Planning My Days – “Lastly, (but most importantly in some ways) I would not be able to function on a normal day, let alone these whacky times, without my planner. I really have been finding comfort in scheduling out my day. My husband and I are lucky to be able to work from home, but with daycare shut down, we need to be able to balance watching our son and working. We tried winging it, and it was chaos. It might seem robotic to schedule time with your kid, but it really does help me, and maybe it will help you too. Don’t feel like you have to schedule everything; find your balance and do whatever is useful to you.”

– Jessica, Reference Specialist

Baking – “I’ve been working my way through my repertoire of bread recipes. This is an Amish recipe; it makes two white loaves that are not too sweet for sandwiches, but toast up into a lovely treat to slather with butter.”

– Sylvia, Circulation Specialist

Amish Bread
1 pkg active dry yeast
1/2 c plus 2 c warm water or milk
1 heaping T lard or shortening
1/2 c sugar
1 T salt
7 to 8 c all-purpose flour (mine took 7 c)
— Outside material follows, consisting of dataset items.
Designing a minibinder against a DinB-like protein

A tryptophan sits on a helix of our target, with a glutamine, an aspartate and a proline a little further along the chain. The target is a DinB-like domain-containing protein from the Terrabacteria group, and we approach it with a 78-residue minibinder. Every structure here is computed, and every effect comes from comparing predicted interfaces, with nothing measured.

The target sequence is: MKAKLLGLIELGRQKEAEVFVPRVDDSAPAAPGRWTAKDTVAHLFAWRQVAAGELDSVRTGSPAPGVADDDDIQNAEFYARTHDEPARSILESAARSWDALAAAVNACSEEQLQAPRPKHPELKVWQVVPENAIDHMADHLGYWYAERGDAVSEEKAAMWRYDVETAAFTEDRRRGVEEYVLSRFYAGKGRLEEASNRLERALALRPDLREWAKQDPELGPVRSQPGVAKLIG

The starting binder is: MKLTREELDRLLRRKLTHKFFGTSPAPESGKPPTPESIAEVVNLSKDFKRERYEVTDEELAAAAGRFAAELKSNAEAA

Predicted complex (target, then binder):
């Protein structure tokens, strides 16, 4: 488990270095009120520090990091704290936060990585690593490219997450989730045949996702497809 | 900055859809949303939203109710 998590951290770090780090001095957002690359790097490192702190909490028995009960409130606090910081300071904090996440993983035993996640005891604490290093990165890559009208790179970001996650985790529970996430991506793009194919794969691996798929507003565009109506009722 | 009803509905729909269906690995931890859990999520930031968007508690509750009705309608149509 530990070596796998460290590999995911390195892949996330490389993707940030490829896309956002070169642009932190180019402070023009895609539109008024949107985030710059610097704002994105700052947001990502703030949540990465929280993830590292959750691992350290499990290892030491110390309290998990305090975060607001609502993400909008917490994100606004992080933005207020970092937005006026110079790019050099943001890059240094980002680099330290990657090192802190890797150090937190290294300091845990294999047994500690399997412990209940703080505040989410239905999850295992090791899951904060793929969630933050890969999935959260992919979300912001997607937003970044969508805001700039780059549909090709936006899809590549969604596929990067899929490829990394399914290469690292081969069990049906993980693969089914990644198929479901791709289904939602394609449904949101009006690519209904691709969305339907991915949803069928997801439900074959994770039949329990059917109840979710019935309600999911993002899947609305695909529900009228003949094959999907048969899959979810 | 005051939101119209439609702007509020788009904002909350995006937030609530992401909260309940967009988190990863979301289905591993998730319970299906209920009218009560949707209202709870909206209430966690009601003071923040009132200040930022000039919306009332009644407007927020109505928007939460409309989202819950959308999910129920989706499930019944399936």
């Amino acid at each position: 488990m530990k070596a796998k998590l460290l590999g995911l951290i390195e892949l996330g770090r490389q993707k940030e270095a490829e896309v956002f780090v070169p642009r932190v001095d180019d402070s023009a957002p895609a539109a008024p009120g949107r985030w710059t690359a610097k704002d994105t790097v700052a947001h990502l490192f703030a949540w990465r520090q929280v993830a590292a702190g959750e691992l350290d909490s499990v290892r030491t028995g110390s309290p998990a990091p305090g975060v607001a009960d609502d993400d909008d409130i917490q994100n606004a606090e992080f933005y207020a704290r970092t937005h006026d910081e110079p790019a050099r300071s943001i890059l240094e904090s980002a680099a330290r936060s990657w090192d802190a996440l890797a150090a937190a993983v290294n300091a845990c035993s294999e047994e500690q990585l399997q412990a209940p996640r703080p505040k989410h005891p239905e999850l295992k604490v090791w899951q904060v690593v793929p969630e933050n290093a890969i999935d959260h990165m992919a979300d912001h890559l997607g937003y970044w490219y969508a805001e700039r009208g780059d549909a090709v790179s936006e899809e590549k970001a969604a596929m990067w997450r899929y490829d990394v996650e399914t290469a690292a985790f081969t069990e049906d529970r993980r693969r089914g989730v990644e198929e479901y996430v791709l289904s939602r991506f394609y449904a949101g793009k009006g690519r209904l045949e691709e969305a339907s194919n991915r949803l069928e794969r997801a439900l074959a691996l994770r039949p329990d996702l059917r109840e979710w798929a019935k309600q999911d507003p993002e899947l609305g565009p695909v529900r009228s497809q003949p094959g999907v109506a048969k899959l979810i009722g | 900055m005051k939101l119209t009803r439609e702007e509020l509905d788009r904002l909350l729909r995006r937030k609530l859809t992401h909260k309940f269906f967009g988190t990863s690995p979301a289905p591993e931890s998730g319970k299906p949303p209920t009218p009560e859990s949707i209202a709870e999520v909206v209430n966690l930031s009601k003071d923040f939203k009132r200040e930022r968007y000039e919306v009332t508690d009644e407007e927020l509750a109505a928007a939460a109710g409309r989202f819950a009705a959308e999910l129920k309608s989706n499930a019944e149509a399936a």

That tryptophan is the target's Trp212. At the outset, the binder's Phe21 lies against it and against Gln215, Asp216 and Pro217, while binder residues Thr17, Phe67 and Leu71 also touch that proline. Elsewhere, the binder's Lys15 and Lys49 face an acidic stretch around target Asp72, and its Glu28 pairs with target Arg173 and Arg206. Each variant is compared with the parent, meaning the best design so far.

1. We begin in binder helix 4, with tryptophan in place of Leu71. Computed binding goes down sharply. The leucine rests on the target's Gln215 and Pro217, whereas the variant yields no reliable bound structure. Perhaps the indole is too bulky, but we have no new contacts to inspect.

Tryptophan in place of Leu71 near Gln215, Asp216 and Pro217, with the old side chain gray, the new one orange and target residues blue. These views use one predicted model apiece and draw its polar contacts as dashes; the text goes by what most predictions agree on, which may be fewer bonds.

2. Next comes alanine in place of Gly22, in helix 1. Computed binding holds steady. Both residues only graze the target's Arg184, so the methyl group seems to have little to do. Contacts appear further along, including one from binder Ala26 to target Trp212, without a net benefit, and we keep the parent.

In a small bowl, dissolve the yeast in the 1/2 c warm water. (You can put a spoonful of sugar in too, to make the yeast extra happy.) Let this sit until foamy. In a large mixing bowl, combine the lard, sugar, salt, and the remaining 2 c water. Into the mixing bowl, stir the yeast and enough of the flour to make a soft, elastic dough that doesn’t stick to the sides of the bowl. Cover the dough with a towel and let rise until double (about 1 1/2 hours) in a warm, draft-free place. Punch the dough down, and divide it into two balls. Form two loaves. Put the loaves in greased loaf pans. Cover with a cloth and let rise again until double (45 to 60 minutes). Bake in a 325 degree oven for about 45 minutes. The bread will sound hollow when it’s done.